An organization’s hardware devices and components each have their own set of flaws. This makes physical security an issue that is not only critical but also time-consuming to manage. The following are the top 10 business hardware risks:

1. Outdated firmware

Let us accept the fact that not all organizations have a foolproof smart device. There may be local producers who make IoT equipment, such as HVAC and RFID devices, with faulty firmware. Furthermore, if businesses don’t apply security updates correctly, it can harm the hardware device.

2. Lack of encryption

We’re seeing a lot of hardware devices become IP-centric. However, there are still many devices that aren’t connected to the internet using secure encryption techniques. It’s important to remember that data encryption at rest and data mobility is required. Attackers can gather any information that isn’t encrypted with the proper security standards and use it to get unauthorized access to your business environment.

3. Unsecured Local Access

Hardware devices, such as IoT and IIoT devices, are usually connected via a local network or an on-premises interface. Small companies may be inclined to overlook the level of access and wind up with an insecure configuration of their local network or access points, leaving their technologies vulnerable.

4. No change in default passwords

Most business devices include a factory password, which may be changed and must be changed. Many businesses, despite being technologically advanced and secure, may end up ignoring this basic thing.

5. Customized hardware

Because of the nature of their company activities, many businesses rely on customized hardware. For example, data centers for business and custom-built applications for heavy engineering and scientific purposes are two examples. Because the chips utilized in these devices are individually created, manufacturers may occasionally overlook security considerations when deploying them, putting them at risk.

6. Backdoors

Backdoors are software vulnerabilities that have been intentionally inserted into hardware devices to be discovered. The manufacturers usually use this as a method to gain access to the company network once the device is connected to it, of course, without the user’s permission.

7. Modification Attacks

These are most often used for disrupting the normal function of a hardware device, allowing attackers to take control of it. A change attack modifies the communications protocol of the engaged hardware device.

8. Eavesdropping

When an unauthorized person or entity gains access to a hardware device, he or she can cause this sort of damage. Even if the attacker does not have a constant connection to the said hardware device, an eavesdropping assault may be carried out with ease.

9. Counterfeit Hardware

This threat has been in existence for a long time, making it simple for attackers to target businesses. When enterprises buy devices from unapproved sources (OEM), they are opening themselves up to backdoor flaws.

10. Trigger faults

In this case, attackers may easily create faults in the hardware device and disrupt its regular function. System-level security may be risky to system attacks, which might allow data to leak.

Best Practices for Hardware Security

While hardware security is always a concern, certain best practices can assist you to safeguard your hardware equipment. Here are seven more best practices for businesses to follow.

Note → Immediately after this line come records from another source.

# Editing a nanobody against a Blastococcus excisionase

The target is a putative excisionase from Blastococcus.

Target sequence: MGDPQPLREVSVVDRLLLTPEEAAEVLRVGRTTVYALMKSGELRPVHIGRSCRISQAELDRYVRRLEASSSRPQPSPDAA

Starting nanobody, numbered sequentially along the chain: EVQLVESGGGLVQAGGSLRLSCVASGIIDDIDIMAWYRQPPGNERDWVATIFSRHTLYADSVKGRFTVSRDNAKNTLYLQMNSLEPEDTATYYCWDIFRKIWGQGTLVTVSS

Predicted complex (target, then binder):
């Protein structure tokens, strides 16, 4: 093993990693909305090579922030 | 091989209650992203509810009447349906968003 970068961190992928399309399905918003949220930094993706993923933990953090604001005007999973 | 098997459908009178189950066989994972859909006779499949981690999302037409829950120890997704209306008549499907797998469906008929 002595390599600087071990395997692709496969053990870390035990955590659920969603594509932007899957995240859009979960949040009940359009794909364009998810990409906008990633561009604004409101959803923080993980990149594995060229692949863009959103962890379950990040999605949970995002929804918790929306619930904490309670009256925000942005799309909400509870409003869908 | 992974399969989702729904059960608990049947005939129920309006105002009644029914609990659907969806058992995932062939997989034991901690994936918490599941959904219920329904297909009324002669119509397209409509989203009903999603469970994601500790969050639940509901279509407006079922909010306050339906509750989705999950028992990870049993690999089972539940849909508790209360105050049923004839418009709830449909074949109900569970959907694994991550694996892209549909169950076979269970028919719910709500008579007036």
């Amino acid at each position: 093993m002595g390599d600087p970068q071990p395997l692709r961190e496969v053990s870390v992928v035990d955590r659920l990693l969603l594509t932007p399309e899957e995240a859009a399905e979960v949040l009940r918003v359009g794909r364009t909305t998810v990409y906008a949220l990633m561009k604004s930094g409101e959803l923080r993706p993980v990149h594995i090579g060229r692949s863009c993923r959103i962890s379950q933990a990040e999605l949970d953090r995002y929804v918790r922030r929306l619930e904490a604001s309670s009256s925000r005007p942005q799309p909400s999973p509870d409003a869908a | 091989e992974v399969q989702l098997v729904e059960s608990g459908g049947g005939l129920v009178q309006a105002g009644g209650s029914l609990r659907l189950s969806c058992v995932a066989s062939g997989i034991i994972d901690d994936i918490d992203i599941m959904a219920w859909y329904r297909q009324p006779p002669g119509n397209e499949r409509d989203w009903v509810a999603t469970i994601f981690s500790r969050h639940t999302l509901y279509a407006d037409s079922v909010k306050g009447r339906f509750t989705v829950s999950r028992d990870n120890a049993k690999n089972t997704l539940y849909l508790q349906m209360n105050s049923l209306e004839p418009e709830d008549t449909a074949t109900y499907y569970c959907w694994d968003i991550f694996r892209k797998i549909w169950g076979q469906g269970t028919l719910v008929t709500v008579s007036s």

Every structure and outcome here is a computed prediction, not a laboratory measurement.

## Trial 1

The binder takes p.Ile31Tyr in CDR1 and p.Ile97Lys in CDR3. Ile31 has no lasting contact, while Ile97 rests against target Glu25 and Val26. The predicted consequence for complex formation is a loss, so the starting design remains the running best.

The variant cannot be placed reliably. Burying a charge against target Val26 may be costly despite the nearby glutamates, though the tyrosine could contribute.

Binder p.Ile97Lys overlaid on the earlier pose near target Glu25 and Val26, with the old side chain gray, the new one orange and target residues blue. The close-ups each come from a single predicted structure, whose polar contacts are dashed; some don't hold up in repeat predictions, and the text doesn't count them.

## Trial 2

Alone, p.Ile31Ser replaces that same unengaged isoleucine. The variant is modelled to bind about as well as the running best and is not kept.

1. Always Source Good Quality Electronic Parts and Hardware from Verified Suppliers
2. All feasible hardware devices should be encrypted.
3. Make use of enough electronic security.
4. Reduce the Attack Surface for Best Hardware Security
5. Make Sure The Strong Physical Security
6. Use real-time monitoring technology to be protected.
7. Timely perform periodic and regular audits

Final Thoughts

With this information, organizations may keep their hardware safe from any potential threat. Of course, it should be obvious that attackers will constantly find new ways to break into the device, but these best practices also change frequently, making the life of hackers more difficult.